What to work on: Copy word for word the lines in the records below, starting at the line with "The first mutant" and ending at the line with "Tryptophan (orange) in". Skip the pictures.

[Recorded data]

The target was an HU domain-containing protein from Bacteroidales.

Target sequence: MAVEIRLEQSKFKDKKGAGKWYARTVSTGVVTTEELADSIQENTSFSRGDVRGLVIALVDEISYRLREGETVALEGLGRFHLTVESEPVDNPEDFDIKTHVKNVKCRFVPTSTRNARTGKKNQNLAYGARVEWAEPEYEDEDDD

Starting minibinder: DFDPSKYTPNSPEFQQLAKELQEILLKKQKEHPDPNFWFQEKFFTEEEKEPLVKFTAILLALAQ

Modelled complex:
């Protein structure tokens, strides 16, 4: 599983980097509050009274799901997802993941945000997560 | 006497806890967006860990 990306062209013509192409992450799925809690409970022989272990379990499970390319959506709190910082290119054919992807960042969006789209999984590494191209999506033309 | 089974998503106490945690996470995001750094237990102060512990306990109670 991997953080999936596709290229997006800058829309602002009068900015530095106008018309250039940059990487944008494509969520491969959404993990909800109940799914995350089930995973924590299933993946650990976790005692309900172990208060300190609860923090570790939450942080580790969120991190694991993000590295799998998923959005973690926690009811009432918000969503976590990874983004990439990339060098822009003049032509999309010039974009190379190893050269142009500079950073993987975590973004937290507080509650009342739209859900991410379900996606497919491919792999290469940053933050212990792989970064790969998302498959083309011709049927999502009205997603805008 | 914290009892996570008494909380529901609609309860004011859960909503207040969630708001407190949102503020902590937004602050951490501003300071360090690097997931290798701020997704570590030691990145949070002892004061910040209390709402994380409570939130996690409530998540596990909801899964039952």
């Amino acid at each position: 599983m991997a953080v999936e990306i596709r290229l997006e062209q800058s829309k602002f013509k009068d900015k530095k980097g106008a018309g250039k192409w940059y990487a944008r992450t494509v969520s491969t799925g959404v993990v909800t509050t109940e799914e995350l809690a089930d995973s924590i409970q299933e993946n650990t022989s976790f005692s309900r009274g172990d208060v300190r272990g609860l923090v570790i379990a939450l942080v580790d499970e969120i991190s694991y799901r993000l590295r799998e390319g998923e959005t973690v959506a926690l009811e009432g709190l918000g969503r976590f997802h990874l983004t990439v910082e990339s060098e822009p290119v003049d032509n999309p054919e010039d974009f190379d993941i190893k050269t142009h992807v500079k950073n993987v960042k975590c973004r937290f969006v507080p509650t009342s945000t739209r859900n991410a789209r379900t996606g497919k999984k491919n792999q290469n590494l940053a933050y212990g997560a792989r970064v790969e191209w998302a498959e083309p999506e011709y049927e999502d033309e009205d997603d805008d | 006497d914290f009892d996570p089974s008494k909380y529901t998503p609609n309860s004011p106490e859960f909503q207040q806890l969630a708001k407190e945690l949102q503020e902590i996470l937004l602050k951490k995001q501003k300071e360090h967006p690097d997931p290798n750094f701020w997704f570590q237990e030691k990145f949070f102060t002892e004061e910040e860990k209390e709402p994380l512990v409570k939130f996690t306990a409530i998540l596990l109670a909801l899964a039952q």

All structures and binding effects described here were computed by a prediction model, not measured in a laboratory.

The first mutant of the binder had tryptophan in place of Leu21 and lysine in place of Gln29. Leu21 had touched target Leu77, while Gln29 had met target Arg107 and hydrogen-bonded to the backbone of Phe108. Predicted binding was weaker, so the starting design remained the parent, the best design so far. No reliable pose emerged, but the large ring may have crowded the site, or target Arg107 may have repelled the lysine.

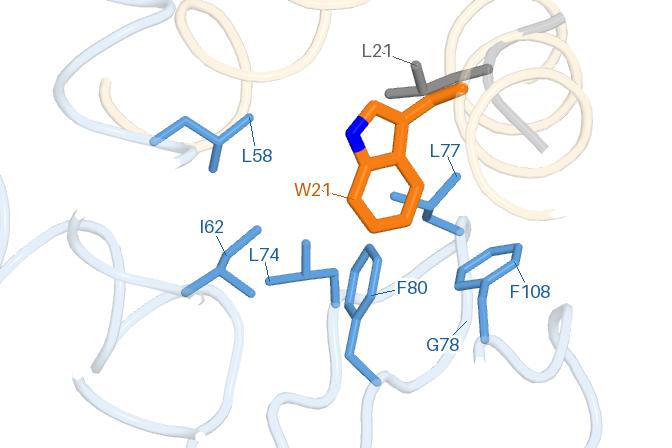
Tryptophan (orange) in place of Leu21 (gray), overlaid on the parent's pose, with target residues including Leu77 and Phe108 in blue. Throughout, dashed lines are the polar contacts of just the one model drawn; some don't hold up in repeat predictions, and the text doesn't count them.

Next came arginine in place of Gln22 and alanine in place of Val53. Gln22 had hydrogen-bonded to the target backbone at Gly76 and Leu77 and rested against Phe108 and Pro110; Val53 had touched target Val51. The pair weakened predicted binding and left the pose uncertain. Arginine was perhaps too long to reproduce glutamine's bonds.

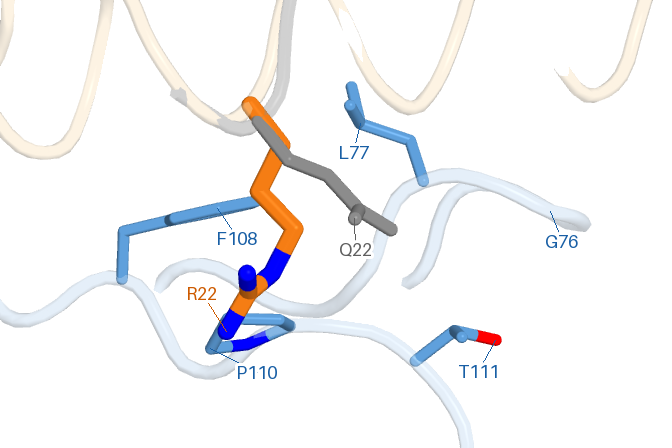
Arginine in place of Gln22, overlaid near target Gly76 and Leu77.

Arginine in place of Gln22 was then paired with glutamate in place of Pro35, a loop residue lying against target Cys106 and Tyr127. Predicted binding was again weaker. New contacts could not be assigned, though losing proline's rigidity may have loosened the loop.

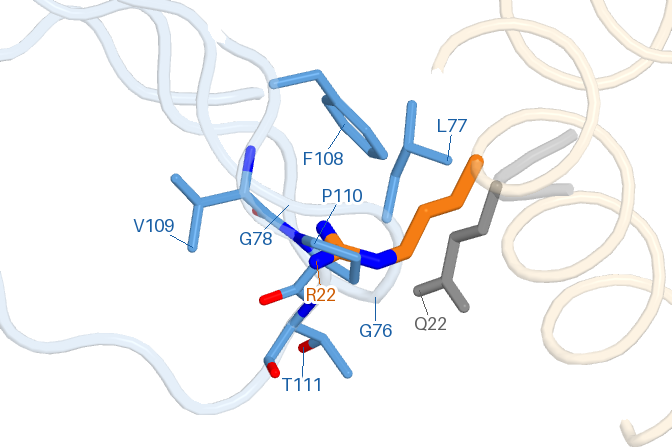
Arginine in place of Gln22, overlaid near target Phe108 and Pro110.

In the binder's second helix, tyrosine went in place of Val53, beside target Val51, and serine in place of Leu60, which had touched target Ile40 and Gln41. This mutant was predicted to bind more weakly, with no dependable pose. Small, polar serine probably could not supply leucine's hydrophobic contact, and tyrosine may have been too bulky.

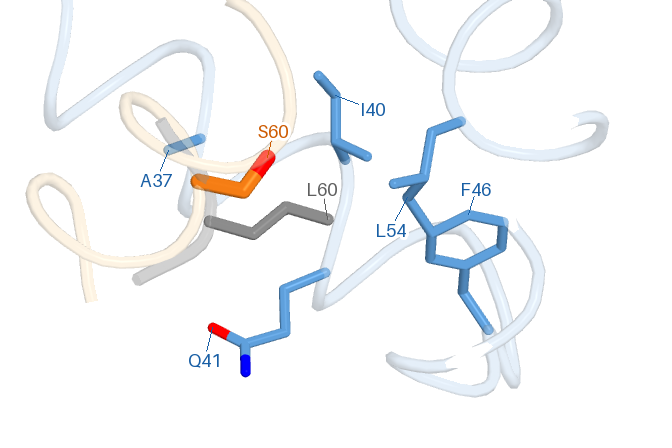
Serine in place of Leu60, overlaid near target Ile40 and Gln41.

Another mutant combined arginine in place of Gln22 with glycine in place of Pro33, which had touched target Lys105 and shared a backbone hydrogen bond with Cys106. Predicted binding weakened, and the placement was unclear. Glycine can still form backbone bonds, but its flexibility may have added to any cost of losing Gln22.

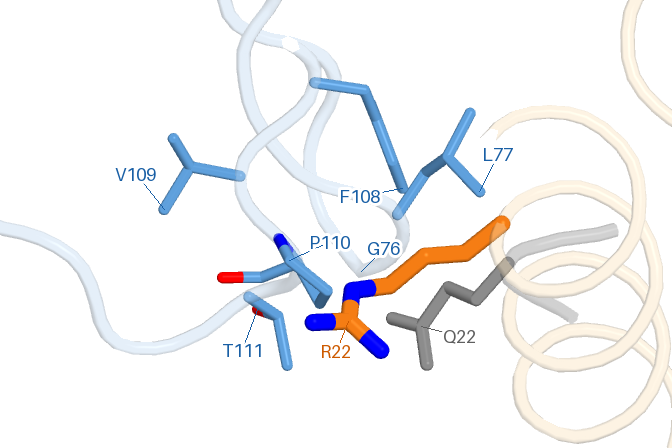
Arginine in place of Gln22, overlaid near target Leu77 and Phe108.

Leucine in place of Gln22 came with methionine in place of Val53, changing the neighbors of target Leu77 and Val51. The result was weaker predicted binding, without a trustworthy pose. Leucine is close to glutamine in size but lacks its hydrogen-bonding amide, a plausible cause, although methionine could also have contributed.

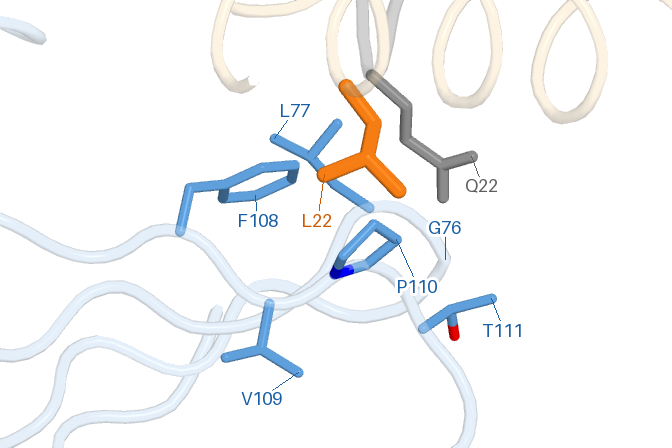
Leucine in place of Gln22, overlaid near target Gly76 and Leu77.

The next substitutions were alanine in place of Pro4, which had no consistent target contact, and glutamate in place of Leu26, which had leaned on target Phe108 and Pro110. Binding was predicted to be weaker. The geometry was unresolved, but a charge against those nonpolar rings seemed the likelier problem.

Solution to the exercise:
The first mutant of the binder had tryptophan in place of Leu21 and lysine in place of Gln29. Leu21 had touched target Leu77, while Gln29 had met target Arg107 and hydrogen-bonded to the backbone of Phe108. Predicted binding was weaker, so the starting design remained the parent, the best design so far. No reliable pose emerged, but the large ring may have crowded the site, or target Arg107 may have repelled the lysine.

Tryptophan (orange) in place of Leu21 (gray), overlaid on the parent's pose, with target residues including Leu77 and Phe108 in blue. Throughout, dashed lines are the polar contacts of just the one model drawn; some don't hold up in repeat predictions, and the text doesn't count them.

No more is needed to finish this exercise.